## PROVIDED INFORMATION

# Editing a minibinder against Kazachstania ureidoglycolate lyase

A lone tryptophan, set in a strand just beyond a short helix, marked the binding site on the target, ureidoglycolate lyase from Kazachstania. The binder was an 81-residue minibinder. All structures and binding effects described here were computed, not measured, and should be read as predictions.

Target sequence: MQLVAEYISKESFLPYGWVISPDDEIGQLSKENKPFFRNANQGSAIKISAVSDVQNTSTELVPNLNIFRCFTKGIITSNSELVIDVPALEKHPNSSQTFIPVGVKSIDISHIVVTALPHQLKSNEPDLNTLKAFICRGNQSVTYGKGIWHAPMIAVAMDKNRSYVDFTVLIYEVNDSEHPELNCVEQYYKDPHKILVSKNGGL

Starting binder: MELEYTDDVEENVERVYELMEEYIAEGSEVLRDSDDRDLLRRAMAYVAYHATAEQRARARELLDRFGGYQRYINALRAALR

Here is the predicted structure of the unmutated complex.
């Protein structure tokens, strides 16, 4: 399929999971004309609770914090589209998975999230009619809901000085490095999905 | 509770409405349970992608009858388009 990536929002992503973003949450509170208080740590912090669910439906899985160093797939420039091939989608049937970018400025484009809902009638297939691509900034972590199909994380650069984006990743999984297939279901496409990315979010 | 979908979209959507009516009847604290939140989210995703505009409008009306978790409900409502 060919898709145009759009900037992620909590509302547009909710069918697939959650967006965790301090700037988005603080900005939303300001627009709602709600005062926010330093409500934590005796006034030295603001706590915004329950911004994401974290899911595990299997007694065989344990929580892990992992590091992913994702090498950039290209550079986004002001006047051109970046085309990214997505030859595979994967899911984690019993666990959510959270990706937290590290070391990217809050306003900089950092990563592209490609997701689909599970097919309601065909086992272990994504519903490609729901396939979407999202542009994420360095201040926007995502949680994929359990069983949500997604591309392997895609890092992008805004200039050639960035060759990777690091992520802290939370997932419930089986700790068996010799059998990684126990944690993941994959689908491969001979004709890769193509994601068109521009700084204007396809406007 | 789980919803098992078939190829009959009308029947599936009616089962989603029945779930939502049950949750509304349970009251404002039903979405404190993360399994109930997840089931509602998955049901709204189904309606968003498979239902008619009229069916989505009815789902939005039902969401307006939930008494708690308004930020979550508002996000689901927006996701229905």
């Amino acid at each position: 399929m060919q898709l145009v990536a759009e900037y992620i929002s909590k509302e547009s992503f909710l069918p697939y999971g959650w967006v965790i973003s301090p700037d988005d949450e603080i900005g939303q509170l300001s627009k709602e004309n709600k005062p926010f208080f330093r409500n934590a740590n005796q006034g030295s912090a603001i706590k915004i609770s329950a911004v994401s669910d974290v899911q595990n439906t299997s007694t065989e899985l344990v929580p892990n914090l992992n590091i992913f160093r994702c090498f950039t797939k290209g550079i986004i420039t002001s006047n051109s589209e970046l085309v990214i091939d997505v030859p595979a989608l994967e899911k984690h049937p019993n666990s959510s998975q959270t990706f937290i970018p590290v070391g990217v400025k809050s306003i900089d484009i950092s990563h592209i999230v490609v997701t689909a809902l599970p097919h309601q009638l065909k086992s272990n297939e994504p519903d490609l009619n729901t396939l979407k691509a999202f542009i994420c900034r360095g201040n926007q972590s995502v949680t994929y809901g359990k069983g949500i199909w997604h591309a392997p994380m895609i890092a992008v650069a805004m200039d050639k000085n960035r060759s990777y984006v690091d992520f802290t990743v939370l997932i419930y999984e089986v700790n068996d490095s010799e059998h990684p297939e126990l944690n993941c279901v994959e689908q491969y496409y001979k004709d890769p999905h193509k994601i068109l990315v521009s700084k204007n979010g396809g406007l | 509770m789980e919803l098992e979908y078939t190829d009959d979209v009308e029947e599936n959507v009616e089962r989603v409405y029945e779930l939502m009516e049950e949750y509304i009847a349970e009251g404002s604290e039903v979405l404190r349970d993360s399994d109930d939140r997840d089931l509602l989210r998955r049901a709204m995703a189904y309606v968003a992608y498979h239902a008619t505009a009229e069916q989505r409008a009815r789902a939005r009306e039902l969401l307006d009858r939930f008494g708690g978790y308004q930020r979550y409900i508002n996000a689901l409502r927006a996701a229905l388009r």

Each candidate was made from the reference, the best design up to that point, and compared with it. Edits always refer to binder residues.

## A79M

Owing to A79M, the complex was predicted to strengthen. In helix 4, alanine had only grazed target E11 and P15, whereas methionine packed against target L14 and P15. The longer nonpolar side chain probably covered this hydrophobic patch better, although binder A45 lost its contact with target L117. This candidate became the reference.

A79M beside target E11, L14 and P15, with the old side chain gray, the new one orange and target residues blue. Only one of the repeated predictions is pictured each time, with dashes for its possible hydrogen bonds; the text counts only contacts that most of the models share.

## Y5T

--

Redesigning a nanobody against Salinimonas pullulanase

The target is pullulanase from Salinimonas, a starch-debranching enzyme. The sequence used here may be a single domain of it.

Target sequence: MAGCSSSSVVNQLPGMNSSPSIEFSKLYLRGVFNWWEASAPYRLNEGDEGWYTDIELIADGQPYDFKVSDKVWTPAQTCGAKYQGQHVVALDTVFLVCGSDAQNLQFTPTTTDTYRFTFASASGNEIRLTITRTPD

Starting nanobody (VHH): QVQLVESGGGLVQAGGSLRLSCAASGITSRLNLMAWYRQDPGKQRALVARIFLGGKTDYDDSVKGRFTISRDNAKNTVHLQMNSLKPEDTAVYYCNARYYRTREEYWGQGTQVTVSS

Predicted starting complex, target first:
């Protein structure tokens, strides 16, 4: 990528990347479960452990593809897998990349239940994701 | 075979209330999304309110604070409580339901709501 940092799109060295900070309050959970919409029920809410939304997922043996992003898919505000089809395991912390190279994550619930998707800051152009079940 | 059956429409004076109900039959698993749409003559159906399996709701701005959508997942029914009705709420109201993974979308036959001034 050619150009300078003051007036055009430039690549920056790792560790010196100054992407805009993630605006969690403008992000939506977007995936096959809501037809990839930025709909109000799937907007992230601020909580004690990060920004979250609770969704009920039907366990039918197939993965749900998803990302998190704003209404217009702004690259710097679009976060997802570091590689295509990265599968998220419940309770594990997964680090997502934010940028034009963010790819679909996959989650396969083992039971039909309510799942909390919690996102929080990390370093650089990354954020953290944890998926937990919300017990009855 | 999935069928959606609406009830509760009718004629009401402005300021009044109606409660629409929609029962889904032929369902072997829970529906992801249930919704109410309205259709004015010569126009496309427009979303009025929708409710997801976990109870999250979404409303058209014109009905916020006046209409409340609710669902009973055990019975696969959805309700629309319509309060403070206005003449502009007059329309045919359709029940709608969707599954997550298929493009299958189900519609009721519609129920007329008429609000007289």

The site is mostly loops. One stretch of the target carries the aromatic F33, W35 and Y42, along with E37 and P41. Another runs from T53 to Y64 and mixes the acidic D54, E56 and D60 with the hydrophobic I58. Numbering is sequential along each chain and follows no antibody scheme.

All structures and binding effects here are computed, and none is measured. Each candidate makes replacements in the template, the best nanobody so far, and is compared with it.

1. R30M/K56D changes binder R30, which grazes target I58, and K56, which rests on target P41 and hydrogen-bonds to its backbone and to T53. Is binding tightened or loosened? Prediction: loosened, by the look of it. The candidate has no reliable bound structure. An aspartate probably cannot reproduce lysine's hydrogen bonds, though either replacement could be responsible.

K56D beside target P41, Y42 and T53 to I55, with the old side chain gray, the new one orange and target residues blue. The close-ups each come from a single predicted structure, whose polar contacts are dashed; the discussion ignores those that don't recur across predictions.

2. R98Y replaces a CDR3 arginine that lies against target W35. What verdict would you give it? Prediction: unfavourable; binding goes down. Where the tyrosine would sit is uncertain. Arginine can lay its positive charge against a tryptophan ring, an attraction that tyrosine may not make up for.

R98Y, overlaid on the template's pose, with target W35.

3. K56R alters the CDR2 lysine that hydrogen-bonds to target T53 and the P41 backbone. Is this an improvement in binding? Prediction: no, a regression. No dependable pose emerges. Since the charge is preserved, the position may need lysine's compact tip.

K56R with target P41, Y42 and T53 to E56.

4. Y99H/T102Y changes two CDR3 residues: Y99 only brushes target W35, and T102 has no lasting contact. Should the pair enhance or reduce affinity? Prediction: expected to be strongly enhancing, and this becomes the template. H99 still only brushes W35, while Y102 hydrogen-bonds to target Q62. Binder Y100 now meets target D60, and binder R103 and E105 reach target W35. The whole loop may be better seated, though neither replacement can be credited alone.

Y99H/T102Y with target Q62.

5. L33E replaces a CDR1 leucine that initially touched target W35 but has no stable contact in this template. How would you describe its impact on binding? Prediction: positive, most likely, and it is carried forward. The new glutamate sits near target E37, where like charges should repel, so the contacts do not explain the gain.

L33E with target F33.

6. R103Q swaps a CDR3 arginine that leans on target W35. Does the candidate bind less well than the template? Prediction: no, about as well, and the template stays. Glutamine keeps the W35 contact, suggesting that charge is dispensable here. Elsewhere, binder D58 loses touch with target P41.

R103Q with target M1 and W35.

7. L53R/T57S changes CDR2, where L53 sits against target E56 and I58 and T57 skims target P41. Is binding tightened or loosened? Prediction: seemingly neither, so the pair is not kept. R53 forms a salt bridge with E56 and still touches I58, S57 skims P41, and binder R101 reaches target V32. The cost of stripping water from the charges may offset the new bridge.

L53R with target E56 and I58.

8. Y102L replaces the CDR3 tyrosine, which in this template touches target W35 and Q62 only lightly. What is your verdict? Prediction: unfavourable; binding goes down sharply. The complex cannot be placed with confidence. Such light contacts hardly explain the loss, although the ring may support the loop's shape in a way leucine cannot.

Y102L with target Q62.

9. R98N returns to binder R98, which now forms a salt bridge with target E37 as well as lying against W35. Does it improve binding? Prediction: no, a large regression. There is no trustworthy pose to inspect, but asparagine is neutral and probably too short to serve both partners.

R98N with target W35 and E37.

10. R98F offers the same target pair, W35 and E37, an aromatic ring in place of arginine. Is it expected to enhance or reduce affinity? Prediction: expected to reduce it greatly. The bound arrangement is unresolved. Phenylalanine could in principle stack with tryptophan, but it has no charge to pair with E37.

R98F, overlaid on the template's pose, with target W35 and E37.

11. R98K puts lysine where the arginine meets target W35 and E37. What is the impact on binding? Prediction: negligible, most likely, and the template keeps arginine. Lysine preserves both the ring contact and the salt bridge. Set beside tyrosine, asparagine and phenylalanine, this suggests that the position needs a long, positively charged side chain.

## EXERCISE
In the listing above, locate the line containing "# Editing a" and the line containing "Here is the". Transcribe those two lines and everything between them, exactly as written.

## RESPONSE TO THIS TASK
# Editing a minibinder against Kazachstania ureidoglycolate lyase

A lone tryptophan, set in a strand just beyond a short helix, marked the binding site on the target, ureidoglycolate lyase from Kazachstania. The binder was an 81-residue minibinder. All structures and binding effects described here were computed, not measured, and should be read as predictions.

Target sequence: MQLVAEYISKESFLPYGWVISPDDEIGQLSKENKPFFRNANQGSAIKISAVSDVQNTSTELVPNLNIFRCFTKGIITSNSELVIDVPALEKHPNSSQTFIPVGVKSIDISHIVVTALPHQLKSNEPDLNTLKAFICRGNQSVTYGKGIWHAPMIAVAMDKNRSYVDFTVLIYEVNDSEHPELNCVEQYYKDPHKILVSKNGGL

Starting binder: MELEYTDDVEENVERVYELMEEYIAEGSEVLRDSDDRDLLRRAMAYVAYHATAEQRARARELLDRFGGYQRYINALRAALR

Here is the predicted structure of the unmutated complex.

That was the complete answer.